5) Standard recommendations apply
The previous guidelines specifically address bioinformatics papers. Obviously, all the other rules for publishing in Nature or Science also apply. It is clearly not sufficient to submit any large-scale analysis that produces non-verifiable results, and enrich it with the latest buzzwords. Your work either has to be extremely good, or you have to claim something quite extraordinary. If you choose the latter route, you don’t expect problems with the editor; the trick is to get past the reviewers. Like with all other submissions to high-profile journals, it helps to i) work at the right place, ii) know the right people, iii) have a history of previous high-profile papers.

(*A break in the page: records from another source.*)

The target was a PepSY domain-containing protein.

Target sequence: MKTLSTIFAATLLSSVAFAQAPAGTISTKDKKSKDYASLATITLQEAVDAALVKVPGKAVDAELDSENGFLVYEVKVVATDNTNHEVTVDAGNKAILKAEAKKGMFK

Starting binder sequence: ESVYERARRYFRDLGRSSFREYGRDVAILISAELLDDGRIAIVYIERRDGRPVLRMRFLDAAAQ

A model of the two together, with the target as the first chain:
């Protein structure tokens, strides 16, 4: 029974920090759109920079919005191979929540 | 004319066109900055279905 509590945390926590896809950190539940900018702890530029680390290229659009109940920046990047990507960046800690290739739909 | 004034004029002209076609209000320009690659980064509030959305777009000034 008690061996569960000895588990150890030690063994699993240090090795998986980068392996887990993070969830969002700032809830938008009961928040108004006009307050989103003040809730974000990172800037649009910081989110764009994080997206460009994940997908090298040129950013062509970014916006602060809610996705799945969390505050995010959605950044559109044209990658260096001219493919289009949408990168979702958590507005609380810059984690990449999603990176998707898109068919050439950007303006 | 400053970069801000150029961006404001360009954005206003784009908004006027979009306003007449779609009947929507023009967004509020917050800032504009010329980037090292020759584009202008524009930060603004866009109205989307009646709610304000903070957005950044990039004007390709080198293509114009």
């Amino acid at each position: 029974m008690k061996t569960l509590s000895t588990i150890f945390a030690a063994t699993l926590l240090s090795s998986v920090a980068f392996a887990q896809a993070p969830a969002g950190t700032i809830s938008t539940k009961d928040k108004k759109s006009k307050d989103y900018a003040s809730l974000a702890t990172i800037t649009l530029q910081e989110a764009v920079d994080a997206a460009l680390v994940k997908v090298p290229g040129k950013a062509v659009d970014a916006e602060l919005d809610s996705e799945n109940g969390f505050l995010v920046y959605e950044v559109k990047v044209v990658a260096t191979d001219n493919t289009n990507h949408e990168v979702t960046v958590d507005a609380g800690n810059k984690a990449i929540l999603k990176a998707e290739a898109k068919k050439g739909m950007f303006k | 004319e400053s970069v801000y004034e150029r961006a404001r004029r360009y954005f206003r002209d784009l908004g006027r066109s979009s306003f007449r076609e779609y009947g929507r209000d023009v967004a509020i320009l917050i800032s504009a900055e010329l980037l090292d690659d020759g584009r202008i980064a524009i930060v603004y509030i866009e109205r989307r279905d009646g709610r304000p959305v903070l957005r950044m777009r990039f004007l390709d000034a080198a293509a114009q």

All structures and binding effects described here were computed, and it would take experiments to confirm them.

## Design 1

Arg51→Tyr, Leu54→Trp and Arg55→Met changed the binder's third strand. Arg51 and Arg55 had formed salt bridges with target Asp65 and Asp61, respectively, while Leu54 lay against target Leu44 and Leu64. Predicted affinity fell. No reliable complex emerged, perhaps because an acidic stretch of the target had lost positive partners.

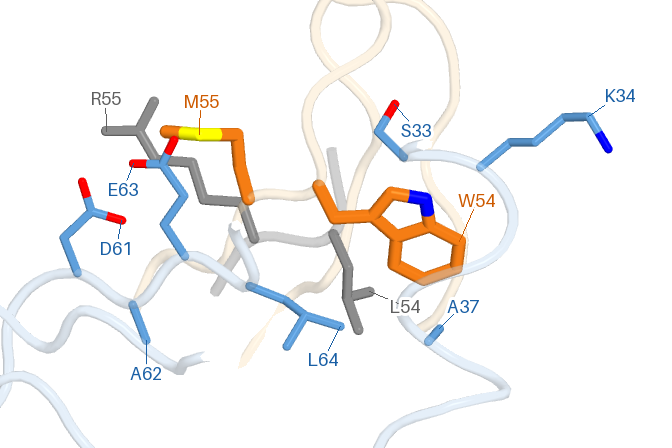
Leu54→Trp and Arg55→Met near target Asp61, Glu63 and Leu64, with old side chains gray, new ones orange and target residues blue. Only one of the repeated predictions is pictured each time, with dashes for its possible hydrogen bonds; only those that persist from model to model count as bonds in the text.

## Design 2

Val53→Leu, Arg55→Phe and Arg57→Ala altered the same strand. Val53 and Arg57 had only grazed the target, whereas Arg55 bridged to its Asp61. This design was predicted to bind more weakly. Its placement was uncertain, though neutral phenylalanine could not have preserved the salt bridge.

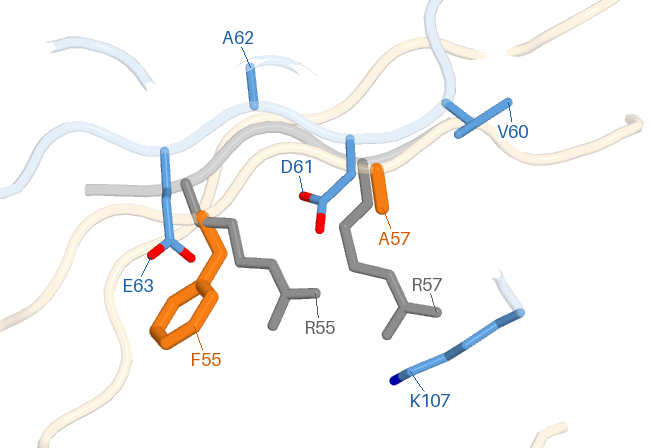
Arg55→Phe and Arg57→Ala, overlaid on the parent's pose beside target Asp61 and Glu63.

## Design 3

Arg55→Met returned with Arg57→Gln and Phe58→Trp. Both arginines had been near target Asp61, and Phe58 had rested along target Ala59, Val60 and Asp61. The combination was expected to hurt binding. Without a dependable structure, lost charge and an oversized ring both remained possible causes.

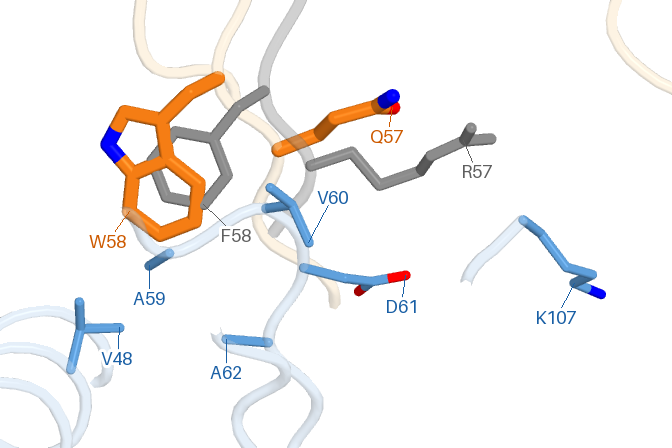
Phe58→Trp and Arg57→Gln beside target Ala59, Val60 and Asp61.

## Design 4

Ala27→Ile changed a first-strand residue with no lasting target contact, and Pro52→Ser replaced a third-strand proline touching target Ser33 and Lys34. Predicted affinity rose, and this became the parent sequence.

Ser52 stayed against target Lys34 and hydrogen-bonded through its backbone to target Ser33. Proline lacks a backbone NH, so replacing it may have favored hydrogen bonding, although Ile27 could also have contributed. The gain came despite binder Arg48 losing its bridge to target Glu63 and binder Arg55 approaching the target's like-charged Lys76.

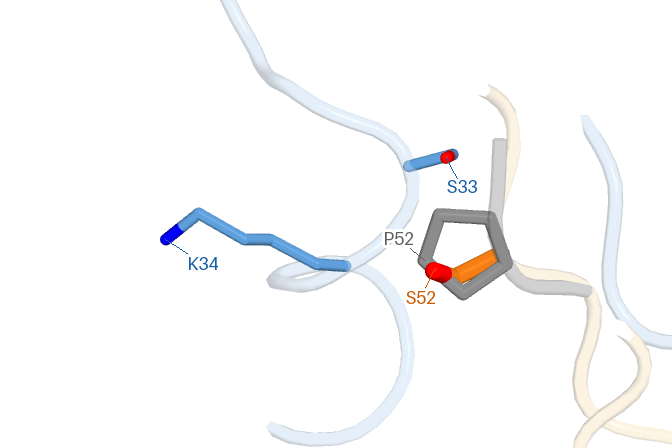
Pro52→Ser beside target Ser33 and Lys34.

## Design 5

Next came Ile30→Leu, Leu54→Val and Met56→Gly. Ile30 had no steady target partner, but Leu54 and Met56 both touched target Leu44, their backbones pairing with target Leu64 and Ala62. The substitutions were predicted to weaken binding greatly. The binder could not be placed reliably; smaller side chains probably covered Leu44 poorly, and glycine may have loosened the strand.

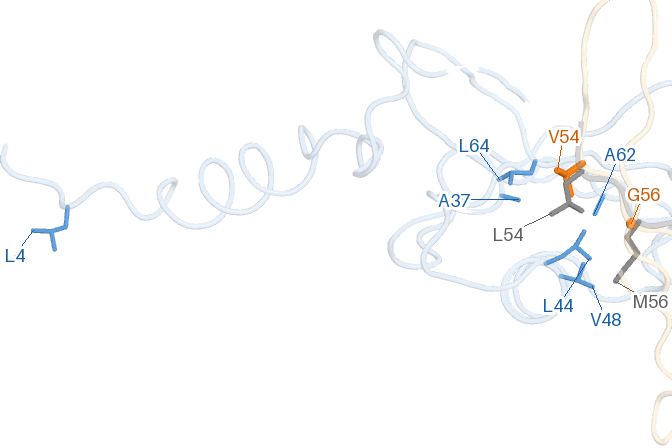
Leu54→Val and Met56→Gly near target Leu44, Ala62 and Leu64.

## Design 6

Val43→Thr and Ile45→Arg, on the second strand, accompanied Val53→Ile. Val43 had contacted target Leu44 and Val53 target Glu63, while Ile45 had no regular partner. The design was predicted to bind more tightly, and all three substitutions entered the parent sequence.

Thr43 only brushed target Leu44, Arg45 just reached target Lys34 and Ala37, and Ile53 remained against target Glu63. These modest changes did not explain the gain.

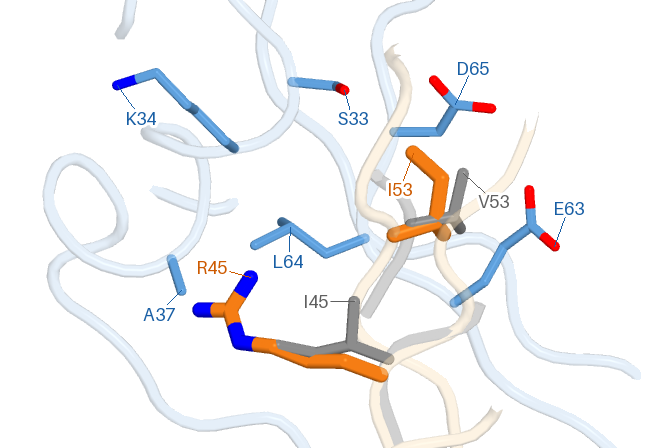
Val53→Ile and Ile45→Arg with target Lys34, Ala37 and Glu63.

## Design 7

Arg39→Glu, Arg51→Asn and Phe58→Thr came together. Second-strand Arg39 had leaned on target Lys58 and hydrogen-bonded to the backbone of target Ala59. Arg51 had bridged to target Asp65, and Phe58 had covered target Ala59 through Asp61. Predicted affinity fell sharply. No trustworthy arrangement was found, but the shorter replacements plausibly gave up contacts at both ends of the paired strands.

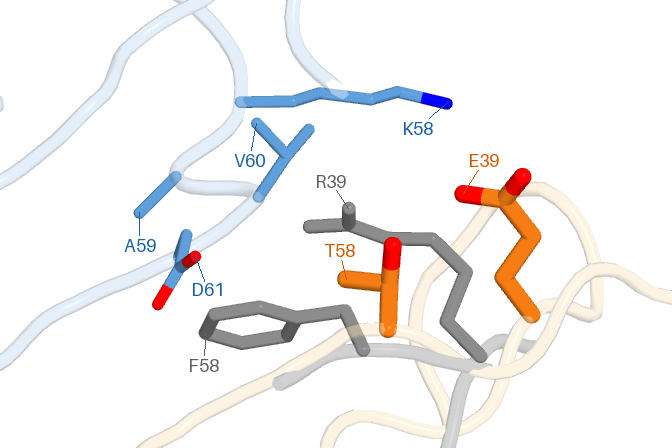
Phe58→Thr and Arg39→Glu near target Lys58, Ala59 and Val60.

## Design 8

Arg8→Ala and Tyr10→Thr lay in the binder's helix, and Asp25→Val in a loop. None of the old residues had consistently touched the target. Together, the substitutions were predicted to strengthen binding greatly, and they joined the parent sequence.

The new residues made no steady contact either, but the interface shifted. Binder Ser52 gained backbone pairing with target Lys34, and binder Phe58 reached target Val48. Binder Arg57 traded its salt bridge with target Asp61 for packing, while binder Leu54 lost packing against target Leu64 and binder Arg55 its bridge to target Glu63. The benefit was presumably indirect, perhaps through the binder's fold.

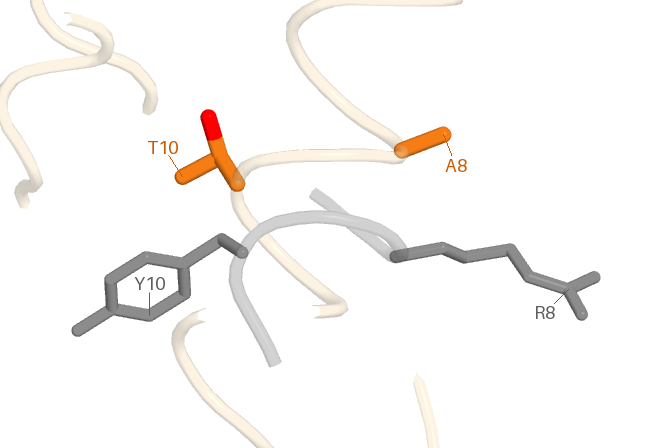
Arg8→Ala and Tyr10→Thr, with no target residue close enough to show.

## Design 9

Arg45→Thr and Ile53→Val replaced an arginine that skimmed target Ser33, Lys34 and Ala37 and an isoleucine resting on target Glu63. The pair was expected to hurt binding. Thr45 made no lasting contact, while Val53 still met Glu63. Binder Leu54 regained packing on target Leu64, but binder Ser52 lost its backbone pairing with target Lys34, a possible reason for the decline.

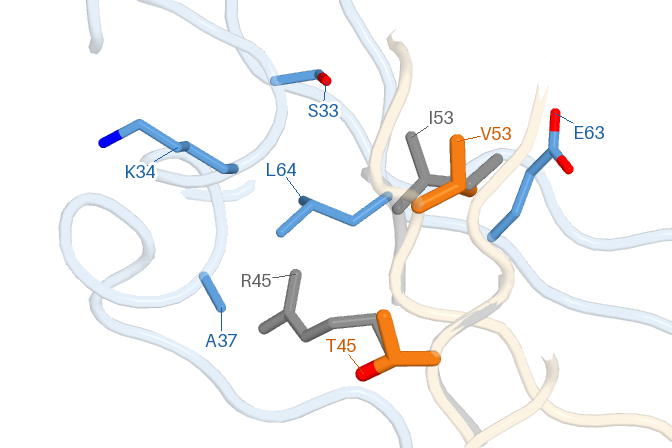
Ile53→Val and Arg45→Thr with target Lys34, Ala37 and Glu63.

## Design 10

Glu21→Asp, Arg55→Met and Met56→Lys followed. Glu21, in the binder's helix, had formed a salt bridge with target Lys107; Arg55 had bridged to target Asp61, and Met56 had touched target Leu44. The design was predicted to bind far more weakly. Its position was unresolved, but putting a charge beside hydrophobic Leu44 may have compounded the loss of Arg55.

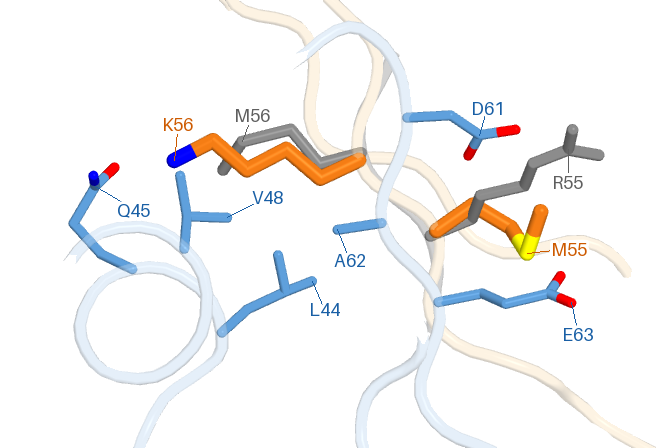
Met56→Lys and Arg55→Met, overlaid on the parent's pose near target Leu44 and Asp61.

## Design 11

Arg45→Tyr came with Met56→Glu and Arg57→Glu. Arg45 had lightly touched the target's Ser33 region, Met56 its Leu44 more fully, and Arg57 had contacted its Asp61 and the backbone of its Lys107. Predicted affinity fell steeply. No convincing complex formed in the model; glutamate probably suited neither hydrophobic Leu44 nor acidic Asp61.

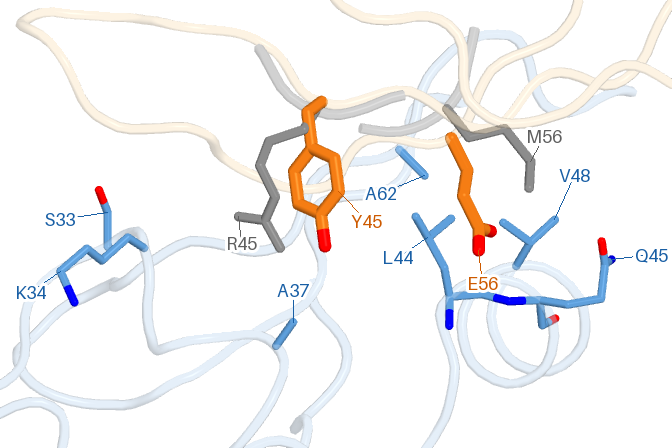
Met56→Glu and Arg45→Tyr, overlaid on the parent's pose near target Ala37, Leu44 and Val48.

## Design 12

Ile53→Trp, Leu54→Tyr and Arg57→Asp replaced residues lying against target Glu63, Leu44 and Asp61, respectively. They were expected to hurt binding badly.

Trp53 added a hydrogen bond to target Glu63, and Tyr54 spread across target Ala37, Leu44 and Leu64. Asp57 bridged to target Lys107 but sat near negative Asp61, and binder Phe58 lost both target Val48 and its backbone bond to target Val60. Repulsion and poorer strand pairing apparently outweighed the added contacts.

Having formulated these five golden rules, how about some suggestions for work that stands a chance of being published in high-profile journals.
- As said previously, methods are problematic. If you want to try anyway, maybe you should create an algorithm that successfully calculates 3D structure from the sequence – based on first principles.
- You could also find a method to reliably predict which alternative splice form is made in which particular cell type.
- You could find out what the conserved regions within introns and between genes are actually doing. Not one region, all of them!
- Maybe you could find the gene for the elusive reverse translatase – but wait, this would require some experimental verification.
- A more conventional approach would be to create an enormous network encompassing genomics, proteomics, transcriptomics, metabolomics, interactomics, and at least two more omics datasets, all compiled from at least 10 model organisms. (This network graph should be aesthetically pleasing – they will need it for the title page). As a result, you should find at least five properties that follow a power-law.
- When looking for other non-verifiable areas, it is always a good idea to turn to evolution. As a suggestion, you could make a strong case that the last common ancestor of all extant organisms had exactly 42 miRNAs. Or protein folds. Or whatever.
- Undoubtedly, the most exciting papers of all deal with the metaphysical aspects of sequence analysis. You might have seen that I am trying to fine-map the locus of the soul. Alternatively, you could look out for hidden messages from our Intelligent Designer. Considering the overall bizarreness of nature (the real one, not the journal), it would be more than reasonable to expect a number of ‘easter eggs’ hidden in the genome. What better place than the alleged ‘junk DNA’ to hide a secret message to the creation? Let’s go and jump-start the area of comparative religiomics!